Flashback 2015 : Training: sharing to ensure sustainability- an example from Ethiopia

NEWS

Source : HORIZONS Magazine n°4

“With the development of value chains, many professional associations and organisations are building up experience and diversifying the services they offer to their members, in particular training and the popularisation of improved agronomic practices. COLEACP needs to take this development into account. Firstly, to make sure it does not find itself in the position of competing, despite its best intentions, by offering support that these organisations already provide to companies. Secondly, because, unlike aid programmes such as the PIP (Pesticides Initiative Programme) and EDES, these farming organisations were created for posterity and could be precious allies in ensuring the sustainability of future support for supply chains.

Ethiopia: delegation of basic training

With this in mind, COLEACP is working with the Ethiopian Horticulture Producer Exporters Association (EHPEA). This association groups together 85  horticultural businesses representing 70% of fresh produce production in that country. It was created in 2002 to support flower exports, which were then booming. On its creation, the EHPEA drew up a code of conduct establishing minimum standards of good practices for agriculture and environmental protection, and for working conditions, to satisfy the demands of international buyers and even to anticipate those demands.

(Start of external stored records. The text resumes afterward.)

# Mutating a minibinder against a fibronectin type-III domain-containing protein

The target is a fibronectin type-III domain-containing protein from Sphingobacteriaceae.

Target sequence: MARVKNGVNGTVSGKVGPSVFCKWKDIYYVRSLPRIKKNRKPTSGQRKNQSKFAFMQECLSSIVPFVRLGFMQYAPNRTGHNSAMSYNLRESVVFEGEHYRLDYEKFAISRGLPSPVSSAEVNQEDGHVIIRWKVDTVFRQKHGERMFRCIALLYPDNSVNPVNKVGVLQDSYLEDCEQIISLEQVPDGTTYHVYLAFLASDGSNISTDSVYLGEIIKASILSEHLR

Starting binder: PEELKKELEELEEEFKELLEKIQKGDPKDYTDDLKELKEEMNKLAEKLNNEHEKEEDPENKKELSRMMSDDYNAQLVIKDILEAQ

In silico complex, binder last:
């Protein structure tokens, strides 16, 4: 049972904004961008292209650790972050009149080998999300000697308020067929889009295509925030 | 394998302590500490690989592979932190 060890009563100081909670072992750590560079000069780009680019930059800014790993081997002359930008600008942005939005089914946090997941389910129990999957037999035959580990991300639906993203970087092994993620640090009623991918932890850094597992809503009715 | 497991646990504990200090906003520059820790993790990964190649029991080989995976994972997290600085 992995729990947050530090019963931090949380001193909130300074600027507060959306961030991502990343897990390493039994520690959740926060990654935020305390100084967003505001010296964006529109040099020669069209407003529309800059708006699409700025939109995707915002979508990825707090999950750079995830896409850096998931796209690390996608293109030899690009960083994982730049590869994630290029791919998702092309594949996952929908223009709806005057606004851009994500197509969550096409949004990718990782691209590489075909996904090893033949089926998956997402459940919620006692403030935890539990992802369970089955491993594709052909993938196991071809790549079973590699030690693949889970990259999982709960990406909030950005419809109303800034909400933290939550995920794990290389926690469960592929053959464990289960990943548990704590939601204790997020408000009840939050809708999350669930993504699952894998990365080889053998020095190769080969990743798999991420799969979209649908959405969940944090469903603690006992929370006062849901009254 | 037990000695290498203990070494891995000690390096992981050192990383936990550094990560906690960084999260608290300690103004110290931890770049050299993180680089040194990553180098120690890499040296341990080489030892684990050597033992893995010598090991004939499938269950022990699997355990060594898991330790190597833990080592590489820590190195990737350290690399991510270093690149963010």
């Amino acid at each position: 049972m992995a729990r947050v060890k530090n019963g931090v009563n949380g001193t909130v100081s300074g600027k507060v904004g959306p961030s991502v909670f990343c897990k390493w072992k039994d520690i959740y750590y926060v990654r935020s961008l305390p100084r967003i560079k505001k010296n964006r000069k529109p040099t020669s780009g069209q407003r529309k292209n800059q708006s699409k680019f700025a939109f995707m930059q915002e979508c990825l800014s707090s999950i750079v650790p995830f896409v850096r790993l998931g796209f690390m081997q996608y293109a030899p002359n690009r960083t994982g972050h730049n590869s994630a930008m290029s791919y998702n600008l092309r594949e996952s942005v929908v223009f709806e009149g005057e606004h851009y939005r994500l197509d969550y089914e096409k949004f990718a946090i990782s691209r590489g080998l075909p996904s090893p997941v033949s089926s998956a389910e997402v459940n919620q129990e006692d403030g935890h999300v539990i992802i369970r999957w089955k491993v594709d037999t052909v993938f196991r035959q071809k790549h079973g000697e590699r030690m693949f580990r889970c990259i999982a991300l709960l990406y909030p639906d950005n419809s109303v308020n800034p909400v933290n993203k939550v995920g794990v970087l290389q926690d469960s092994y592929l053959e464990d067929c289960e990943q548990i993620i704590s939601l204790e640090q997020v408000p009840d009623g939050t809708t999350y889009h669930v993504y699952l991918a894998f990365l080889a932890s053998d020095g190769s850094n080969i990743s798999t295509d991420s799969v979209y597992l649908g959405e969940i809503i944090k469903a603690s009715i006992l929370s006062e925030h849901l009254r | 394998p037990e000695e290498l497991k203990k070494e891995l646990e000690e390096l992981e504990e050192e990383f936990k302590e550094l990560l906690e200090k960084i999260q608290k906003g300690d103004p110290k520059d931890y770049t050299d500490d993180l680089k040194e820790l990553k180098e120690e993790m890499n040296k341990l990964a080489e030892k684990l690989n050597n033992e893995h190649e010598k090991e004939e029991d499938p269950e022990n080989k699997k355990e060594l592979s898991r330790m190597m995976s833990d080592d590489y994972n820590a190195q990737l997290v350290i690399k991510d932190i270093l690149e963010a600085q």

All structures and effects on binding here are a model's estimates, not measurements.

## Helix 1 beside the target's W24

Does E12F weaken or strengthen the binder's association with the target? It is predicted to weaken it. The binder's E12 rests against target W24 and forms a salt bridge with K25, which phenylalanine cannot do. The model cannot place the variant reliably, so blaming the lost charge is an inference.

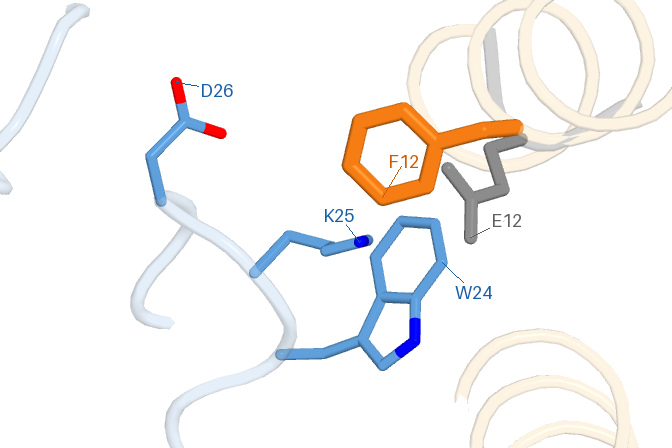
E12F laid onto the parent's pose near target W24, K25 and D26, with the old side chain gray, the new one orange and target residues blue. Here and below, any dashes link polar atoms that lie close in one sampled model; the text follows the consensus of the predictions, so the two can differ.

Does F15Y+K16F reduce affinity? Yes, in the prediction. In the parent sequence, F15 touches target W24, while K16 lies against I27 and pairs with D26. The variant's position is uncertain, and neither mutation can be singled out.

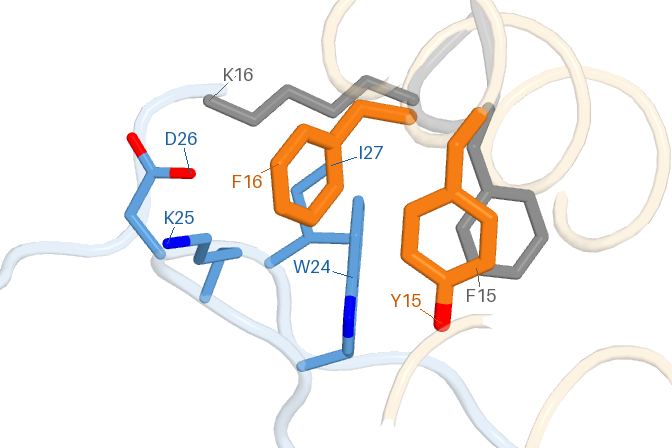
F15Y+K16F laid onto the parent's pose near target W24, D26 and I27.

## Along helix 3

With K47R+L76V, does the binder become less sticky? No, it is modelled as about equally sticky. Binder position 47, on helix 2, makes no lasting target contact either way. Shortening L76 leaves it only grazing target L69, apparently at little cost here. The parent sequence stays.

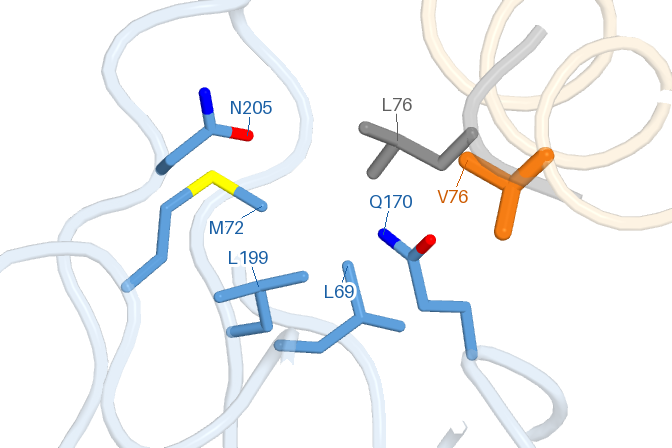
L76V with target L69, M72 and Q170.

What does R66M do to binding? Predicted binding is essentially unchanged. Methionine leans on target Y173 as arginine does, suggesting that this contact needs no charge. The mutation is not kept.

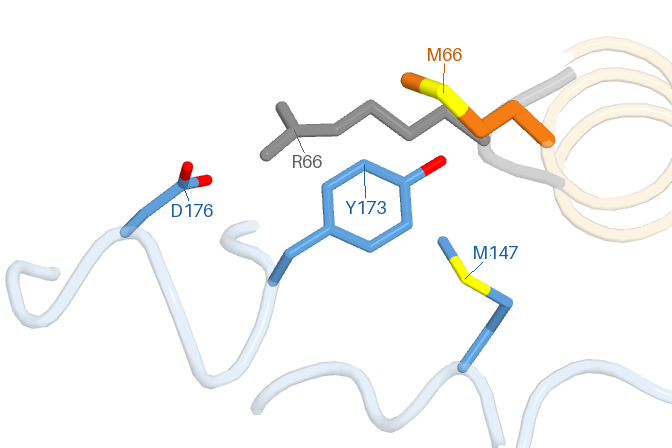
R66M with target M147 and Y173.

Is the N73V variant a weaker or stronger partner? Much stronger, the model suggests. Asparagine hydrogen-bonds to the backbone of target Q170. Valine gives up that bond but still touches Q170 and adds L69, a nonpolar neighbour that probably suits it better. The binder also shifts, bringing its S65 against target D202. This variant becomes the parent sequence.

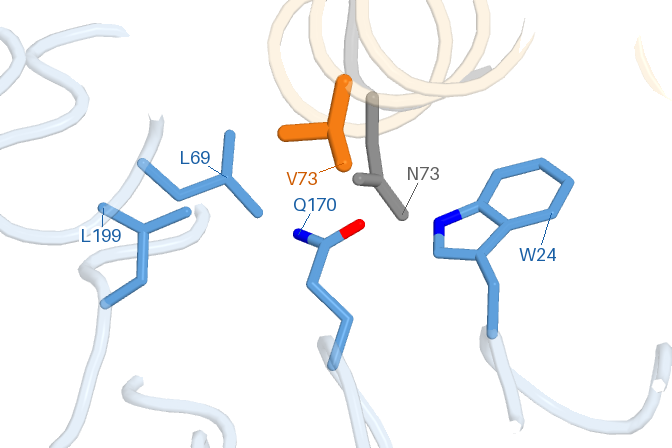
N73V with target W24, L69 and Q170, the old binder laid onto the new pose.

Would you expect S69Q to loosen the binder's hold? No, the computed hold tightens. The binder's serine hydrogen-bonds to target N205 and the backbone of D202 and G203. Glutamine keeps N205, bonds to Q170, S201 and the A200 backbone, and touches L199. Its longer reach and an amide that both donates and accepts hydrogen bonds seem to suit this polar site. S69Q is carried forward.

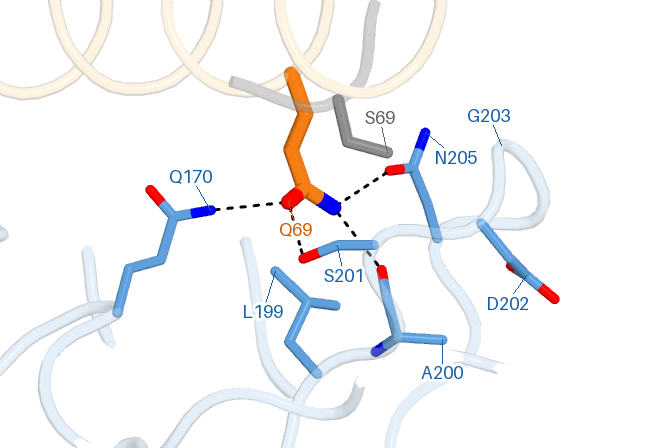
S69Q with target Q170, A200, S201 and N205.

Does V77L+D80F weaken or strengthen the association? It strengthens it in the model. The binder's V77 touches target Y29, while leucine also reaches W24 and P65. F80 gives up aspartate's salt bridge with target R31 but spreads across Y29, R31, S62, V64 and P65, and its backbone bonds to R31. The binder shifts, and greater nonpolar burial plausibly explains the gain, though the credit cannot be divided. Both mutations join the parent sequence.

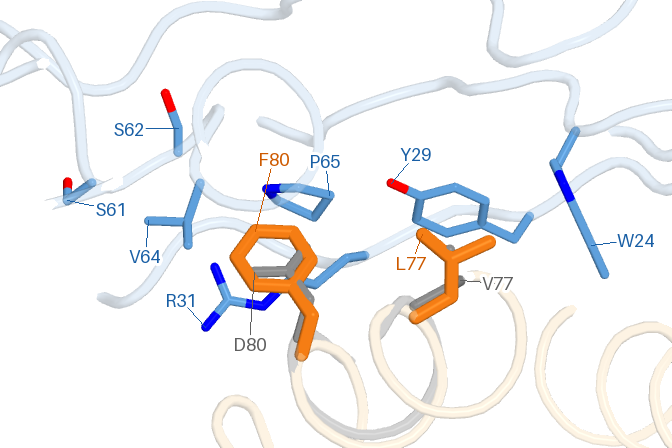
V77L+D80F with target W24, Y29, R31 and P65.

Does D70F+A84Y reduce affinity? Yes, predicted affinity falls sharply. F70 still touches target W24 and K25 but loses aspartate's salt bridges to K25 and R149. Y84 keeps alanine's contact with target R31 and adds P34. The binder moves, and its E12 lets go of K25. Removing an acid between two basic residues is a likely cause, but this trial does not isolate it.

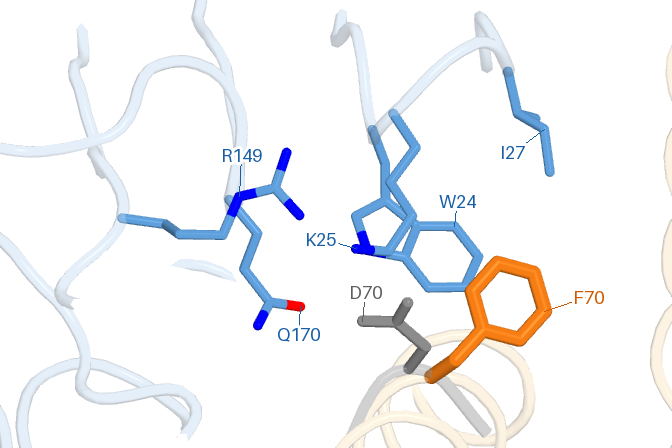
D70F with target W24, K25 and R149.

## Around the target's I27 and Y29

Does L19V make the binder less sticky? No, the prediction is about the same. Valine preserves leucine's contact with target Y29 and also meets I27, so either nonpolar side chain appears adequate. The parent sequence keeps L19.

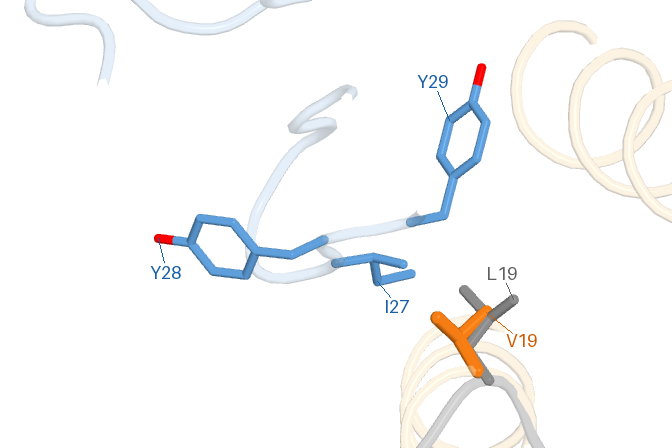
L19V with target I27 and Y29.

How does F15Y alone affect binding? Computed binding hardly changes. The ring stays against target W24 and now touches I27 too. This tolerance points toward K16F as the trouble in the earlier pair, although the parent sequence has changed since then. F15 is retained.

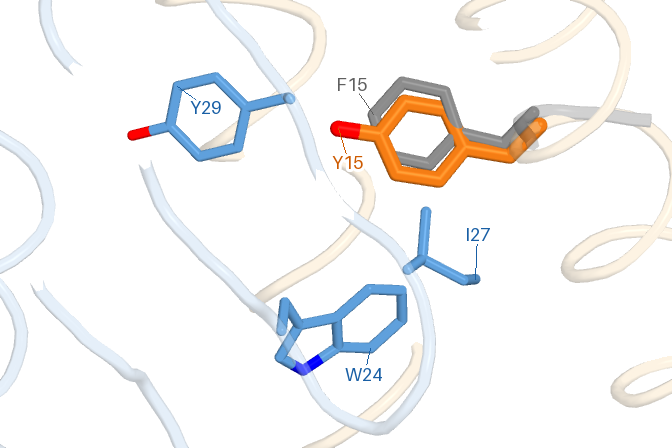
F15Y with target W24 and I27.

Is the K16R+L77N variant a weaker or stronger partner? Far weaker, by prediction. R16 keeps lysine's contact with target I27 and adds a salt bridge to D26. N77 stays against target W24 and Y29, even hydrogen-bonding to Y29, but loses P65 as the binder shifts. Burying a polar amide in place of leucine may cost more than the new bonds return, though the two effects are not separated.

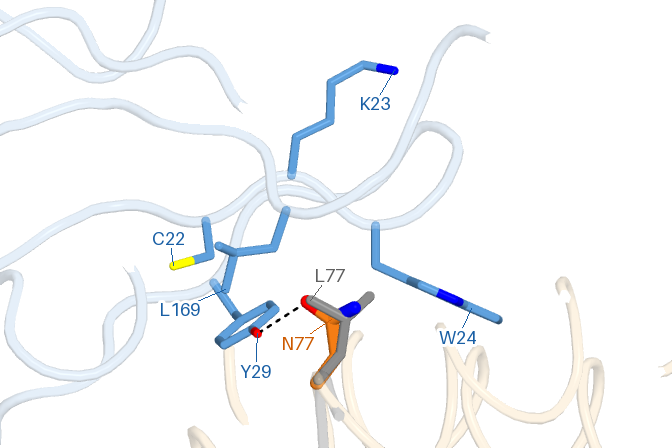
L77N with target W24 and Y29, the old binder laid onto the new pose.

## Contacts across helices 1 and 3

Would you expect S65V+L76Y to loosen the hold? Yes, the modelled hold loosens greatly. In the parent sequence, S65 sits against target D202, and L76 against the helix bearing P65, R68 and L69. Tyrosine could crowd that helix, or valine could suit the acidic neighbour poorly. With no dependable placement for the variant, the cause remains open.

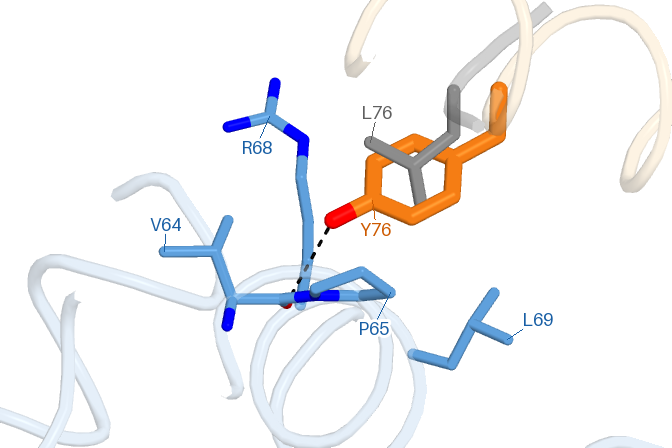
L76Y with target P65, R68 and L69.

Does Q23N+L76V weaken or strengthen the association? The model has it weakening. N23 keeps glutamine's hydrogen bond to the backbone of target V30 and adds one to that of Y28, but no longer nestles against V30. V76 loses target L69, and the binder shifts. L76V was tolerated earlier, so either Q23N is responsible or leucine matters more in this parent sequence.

To help farmers to apply this code, the EHPEA set up a training department, with Dutch cooperation. The 11  trainers in this department provide support to member and non-member companies to ensure they know about safe pesticide use, quality control, first aid and environmental protection, among other issues. Those courses were originally tailored to flower growing. With the global economic crisis, there was a drop in demand for flowers.

Ethiopian horticultural companies diversified into market gardening, primarily fresh herbs such as chives, dill, basil and tarragon. The EHPEA therefore expanded its range of training courses to provide support to the ‘vegetable, herbs and fruits’ subsector, and also to develop corporate social responsibility. With a view to this expansion, the EHPEA asked for support from the PIP programme. After meticulous examination of the needs of the department and the sector, COLEACP drew up an ambitious action plan in September 2013, to share with the EHPEA some of the know-how and teaching tools developed by PIP over the past 13 years. (…)”

The Pesticides Initiative Programme (PIP) was financed by the European Development Fund. The ACP Group of States and the European Commission entrusted responsibility for its implementation to COLEACP (today COLEAD).